Background: Providing evidence-based, high-quality medical education requires asolid research base with ongoing development. Academic teachers in medical schools are expected to establish and maintain research involvement as part of their university appointment. This paper used a mix of methods to explore teaching interest as a vehicle for increasing research capacity among clinician teachers.

Methods: Ten clinician teachers participated in semi-structured one-on-one interviews exploring their experiences and attitudes to medical education and biomedical research. Data were analysed thematically. From this, a quantitative survey focusing on clinical teachers’ research interest and involvement was developed and administered across the medical school.

Results: Two common themes from the interviews were an expressed interest in participating in medical education research and a perceived value and relevance to clinician teachers’ academic appointments. The two major inhibiting factors that were identified were a lack of time and unclear pathways to research participation.

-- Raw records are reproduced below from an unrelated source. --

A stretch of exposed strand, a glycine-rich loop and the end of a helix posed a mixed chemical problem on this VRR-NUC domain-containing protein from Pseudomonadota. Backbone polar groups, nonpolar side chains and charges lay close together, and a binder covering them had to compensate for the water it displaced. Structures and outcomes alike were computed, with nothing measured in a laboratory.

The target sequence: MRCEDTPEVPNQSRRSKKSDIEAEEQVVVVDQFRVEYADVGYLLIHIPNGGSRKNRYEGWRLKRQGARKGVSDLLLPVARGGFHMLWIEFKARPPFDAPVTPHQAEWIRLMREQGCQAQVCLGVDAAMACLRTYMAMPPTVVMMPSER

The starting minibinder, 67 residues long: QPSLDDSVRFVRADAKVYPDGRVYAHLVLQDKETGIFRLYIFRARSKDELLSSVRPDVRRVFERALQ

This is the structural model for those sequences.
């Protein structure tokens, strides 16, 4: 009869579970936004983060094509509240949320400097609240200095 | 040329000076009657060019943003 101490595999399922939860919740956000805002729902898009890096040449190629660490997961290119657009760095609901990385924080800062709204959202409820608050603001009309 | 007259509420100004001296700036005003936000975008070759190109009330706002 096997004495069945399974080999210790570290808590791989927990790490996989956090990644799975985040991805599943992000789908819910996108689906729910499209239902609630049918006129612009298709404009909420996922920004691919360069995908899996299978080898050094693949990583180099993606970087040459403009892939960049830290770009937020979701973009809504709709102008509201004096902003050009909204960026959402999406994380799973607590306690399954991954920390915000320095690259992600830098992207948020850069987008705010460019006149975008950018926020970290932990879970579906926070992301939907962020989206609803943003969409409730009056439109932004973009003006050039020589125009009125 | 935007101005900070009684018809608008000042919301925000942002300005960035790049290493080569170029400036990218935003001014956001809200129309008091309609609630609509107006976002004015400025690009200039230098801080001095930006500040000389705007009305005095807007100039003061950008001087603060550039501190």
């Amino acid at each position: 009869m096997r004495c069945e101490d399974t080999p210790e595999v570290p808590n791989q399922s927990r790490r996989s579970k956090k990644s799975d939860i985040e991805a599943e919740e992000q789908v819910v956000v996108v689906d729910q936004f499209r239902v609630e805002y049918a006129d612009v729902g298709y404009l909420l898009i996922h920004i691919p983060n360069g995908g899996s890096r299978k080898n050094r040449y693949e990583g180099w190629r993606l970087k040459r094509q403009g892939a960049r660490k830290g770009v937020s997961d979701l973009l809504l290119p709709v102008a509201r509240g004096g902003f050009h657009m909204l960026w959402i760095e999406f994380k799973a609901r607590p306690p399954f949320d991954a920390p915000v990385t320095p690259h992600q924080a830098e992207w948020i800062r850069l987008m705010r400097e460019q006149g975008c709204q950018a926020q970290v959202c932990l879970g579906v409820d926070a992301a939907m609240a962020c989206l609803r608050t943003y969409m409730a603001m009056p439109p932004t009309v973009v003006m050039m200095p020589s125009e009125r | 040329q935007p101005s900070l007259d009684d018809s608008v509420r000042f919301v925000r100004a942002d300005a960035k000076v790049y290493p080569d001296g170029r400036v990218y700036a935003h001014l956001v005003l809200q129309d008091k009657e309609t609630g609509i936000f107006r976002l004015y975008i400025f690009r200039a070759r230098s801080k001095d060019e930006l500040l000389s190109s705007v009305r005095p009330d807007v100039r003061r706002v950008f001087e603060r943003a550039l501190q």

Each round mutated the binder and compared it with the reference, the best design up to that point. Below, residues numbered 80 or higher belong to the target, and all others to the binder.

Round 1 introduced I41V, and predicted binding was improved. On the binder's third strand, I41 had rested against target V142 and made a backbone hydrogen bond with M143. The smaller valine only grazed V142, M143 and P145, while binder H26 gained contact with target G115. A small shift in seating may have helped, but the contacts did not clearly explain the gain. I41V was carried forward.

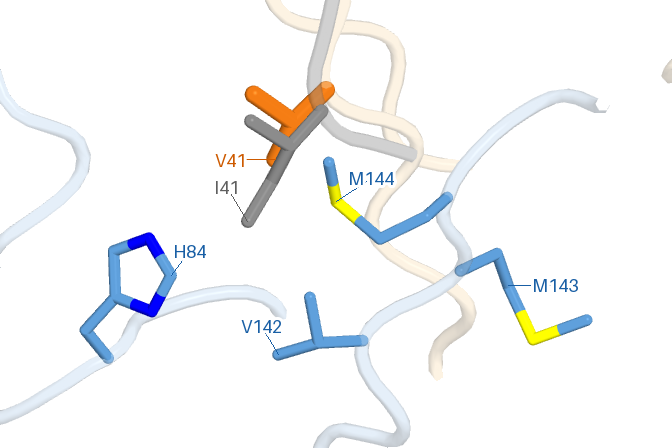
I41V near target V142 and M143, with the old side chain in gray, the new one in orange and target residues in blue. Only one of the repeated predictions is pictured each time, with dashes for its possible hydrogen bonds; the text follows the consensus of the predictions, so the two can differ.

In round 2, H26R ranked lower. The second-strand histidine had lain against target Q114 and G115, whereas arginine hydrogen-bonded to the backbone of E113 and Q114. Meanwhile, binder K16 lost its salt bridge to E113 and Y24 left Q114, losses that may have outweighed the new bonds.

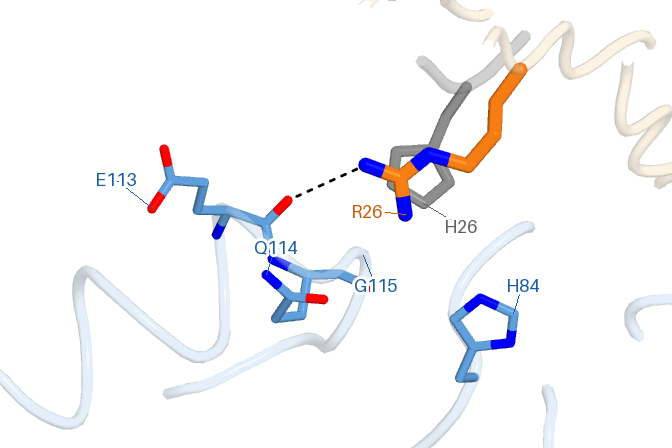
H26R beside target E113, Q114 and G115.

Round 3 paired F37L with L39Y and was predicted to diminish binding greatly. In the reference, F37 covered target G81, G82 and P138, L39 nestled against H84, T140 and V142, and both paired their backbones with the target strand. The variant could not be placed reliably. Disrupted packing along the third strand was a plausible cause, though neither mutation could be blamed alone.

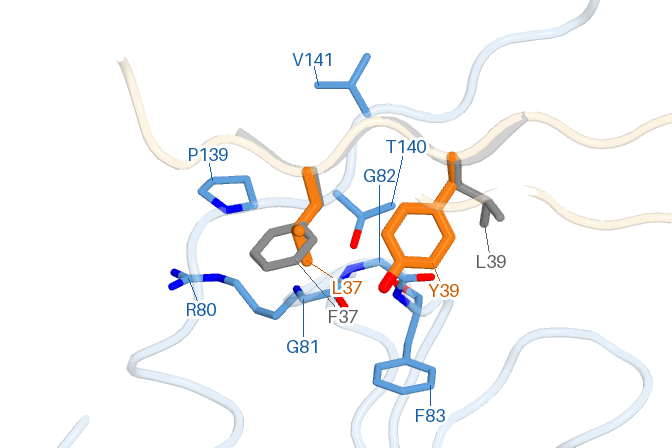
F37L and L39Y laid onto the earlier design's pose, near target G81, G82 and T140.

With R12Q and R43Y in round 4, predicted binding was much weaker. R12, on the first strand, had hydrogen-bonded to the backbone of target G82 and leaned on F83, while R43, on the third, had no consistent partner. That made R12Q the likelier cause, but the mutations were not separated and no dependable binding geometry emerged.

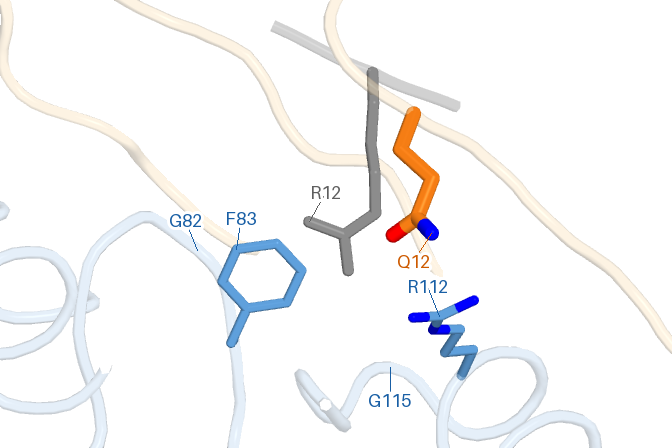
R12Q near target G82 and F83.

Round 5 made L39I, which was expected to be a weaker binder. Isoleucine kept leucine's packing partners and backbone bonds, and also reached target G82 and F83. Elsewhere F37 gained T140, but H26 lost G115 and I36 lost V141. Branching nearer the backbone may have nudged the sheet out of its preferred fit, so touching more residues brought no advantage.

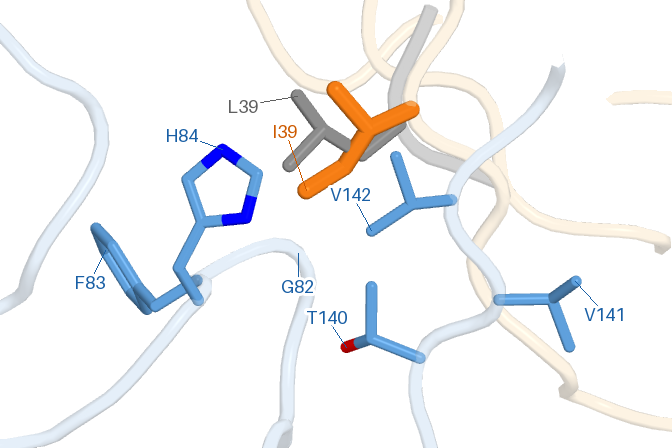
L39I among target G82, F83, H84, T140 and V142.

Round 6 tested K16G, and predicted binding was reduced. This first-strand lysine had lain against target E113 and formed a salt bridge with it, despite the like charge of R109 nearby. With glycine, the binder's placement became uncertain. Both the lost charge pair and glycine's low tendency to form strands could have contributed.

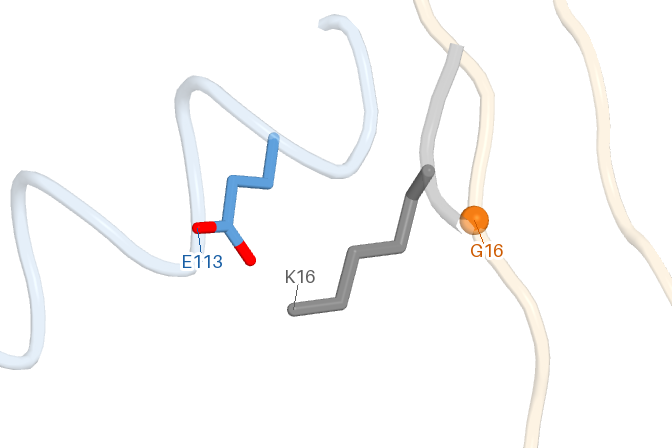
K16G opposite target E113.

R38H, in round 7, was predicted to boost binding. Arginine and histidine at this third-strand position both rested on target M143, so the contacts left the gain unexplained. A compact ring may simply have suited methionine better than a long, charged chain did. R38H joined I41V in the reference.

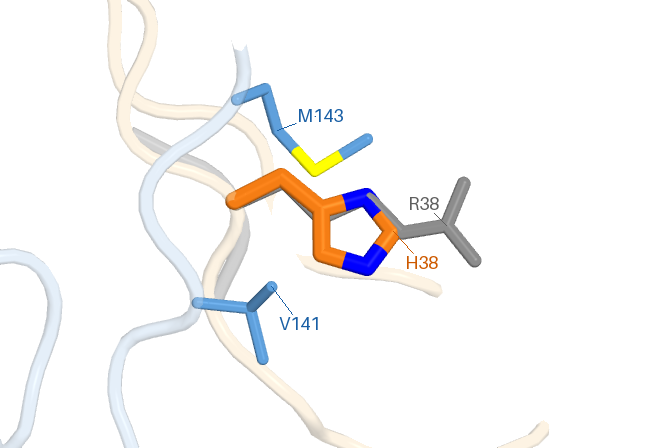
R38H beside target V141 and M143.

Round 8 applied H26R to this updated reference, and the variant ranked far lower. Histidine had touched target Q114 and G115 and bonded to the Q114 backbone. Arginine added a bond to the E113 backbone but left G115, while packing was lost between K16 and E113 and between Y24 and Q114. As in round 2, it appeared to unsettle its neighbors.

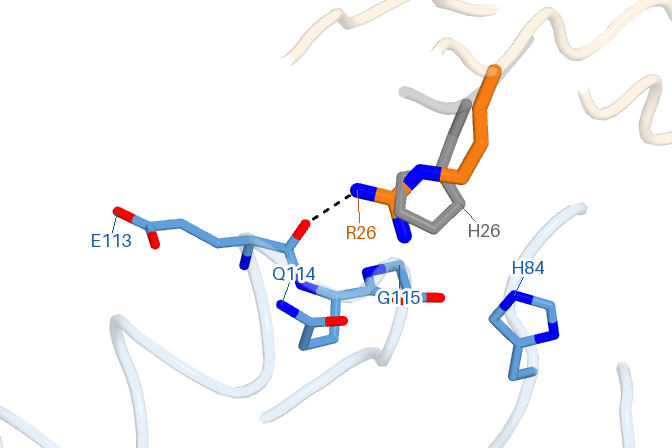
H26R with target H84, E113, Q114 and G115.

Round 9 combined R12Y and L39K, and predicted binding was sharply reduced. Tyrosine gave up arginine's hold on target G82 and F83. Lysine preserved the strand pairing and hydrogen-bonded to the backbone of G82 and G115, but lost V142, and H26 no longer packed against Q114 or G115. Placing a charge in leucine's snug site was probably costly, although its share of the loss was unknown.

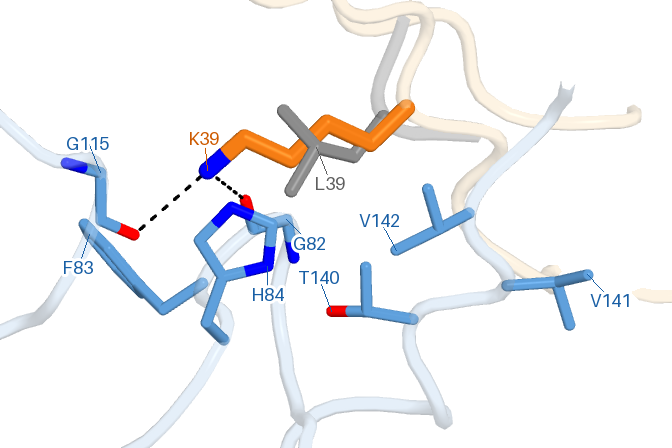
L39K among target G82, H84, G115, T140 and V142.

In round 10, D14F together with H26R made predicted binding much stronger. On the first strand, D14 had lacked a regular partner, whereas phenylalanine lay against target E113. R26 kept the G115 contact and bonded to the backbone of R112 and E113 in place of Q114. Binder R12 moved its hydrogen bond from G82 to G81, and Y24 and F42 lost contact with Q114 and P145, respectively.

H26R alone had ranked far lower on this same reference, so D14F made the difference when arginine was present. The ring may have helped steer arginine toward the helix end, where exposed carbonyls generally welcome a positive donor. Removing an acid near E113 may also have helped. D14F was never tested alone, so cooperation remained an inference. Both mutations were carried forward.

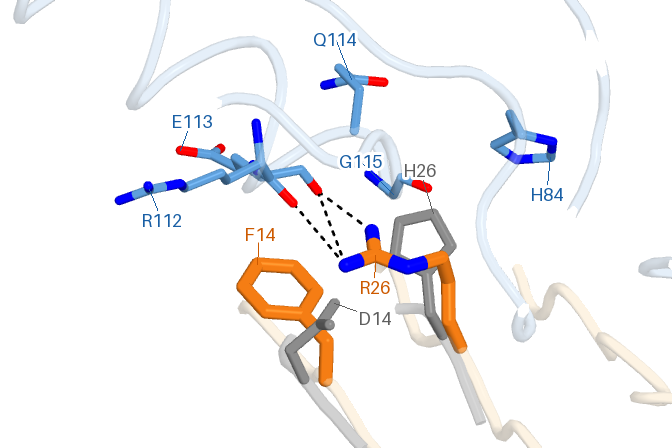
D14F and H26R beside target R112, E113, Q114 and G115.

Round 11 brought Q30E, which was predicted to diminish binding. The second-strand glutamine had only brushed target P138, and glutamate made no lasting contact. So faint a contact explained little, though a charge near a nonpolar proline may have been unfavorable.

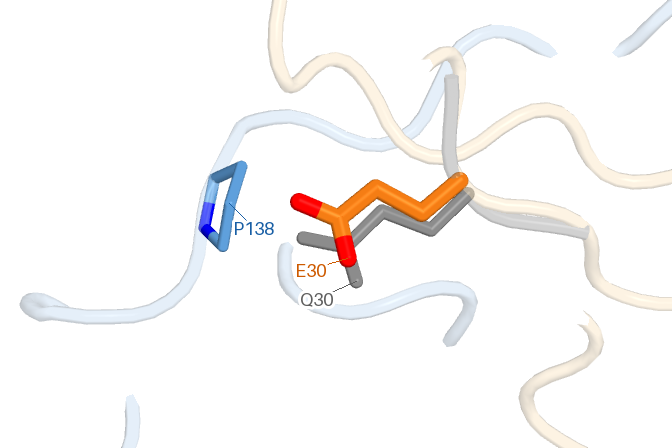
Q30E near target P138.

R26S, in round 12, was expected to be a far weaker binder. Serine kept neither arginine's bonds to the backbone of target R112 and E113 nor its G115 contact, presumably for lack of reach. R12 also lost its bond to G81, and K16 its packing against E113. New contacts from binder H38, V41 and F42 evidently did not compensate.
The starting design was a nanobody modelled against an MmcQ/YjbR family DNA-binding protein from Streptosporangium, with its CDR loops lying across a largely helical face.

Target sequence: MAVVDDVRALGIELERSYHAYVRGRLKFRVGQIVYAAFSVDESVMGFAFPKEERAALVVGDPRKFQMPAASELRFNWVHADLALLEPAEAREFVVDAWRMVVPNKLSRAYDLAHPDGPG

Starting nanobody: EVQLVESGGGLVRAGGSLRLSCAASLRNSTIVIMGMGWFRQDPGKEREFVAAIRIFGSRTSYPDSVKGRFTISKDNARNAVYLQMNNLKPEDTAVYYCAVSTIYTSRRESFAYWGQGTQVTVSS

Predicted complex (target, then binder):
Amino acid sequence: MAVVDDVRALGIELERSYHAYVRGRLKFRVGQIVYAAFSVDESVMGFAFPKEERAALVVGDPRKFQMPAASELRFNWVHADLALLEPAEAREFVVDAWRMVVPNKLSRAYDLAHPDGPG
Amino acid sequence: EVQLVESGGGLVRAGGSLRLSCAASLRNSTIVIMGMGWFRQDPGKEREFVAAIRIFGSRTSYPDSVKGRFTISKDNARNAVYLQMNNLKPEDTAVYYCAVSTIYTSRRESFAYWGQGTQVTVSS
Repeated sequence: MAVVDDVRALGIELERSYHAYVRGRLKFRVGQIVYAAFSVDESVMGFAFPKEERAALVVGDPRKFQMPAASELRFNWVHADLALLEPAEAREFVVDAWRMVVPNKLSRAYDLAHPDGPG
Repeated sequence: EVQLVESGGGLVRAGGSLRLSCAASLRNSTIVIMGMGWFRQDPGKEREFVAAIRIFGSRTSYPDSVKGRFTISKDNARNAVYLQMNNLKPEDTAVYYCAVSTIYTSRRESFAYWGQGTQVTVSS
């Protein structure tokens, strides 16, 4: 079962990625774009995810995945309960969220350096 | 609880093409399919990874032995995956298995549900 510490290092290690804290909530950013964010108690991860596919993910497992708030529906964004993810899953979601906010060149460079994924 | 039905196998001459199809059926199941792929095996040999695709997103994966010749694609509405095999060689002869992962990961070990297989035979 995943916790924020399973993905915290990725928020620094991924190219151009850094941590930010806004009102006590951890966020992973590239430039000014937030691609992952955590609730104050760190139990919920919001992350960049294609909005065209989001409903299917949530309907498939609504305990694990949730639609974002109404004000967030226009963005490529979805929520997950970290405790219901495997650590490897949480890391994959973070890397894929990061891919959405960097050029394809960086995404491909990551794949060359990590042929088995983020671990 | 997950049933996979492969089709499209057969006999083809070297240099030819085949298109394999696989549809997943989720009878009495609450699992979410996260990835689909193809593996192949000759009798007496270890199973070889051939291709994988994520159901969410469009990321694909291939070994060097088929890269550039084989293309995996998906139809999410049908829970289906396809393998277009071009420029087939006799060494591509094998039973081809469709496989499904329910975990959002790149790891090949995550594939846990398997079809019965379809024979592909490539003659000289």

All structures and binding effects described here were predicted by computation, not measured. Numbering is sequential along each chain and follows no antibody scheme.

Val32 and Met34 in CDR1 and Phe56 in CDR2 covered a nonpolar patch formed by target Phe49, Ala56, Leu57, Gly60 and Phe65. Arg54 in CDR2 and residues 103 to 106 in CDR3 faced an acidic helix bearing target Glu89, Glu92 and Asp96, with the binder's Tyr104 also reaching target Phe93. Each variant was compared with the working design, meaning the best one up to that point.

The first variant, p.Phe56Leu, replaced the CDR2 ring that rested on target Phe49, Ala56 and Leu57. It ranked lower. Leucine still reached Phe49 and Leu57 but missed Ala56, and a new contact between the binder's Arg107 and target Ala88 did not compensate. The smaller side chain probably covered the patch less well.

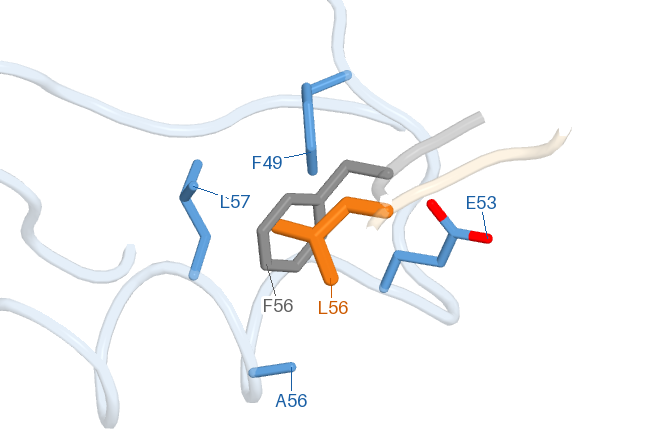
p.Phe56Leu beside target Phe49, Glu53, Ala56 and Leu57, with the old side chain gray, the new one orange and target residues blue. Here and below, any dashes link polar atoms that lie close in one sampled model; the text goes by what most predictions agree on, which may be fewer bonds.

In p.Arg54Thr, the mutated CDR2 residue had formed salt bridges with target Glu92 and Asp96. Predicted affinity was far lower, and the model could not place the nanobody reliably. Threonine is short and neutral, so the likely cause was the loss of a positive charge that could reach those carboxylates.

Of those surveyed, 51% were currently involved in research and 24% were interested in becoming involved in research. Perceived barriers to research participation were time (73%), lack of skills (22%) and funding (36%).

Conclusions: Increasing teacher participation in medical education research represents a significant untapped source of research output for the school, an area of important professional development for the teachers and an avenue for attaining excellence in education for the students and the institution. These are in addition to the opportunity to contribute to scholarship in teaching and learning.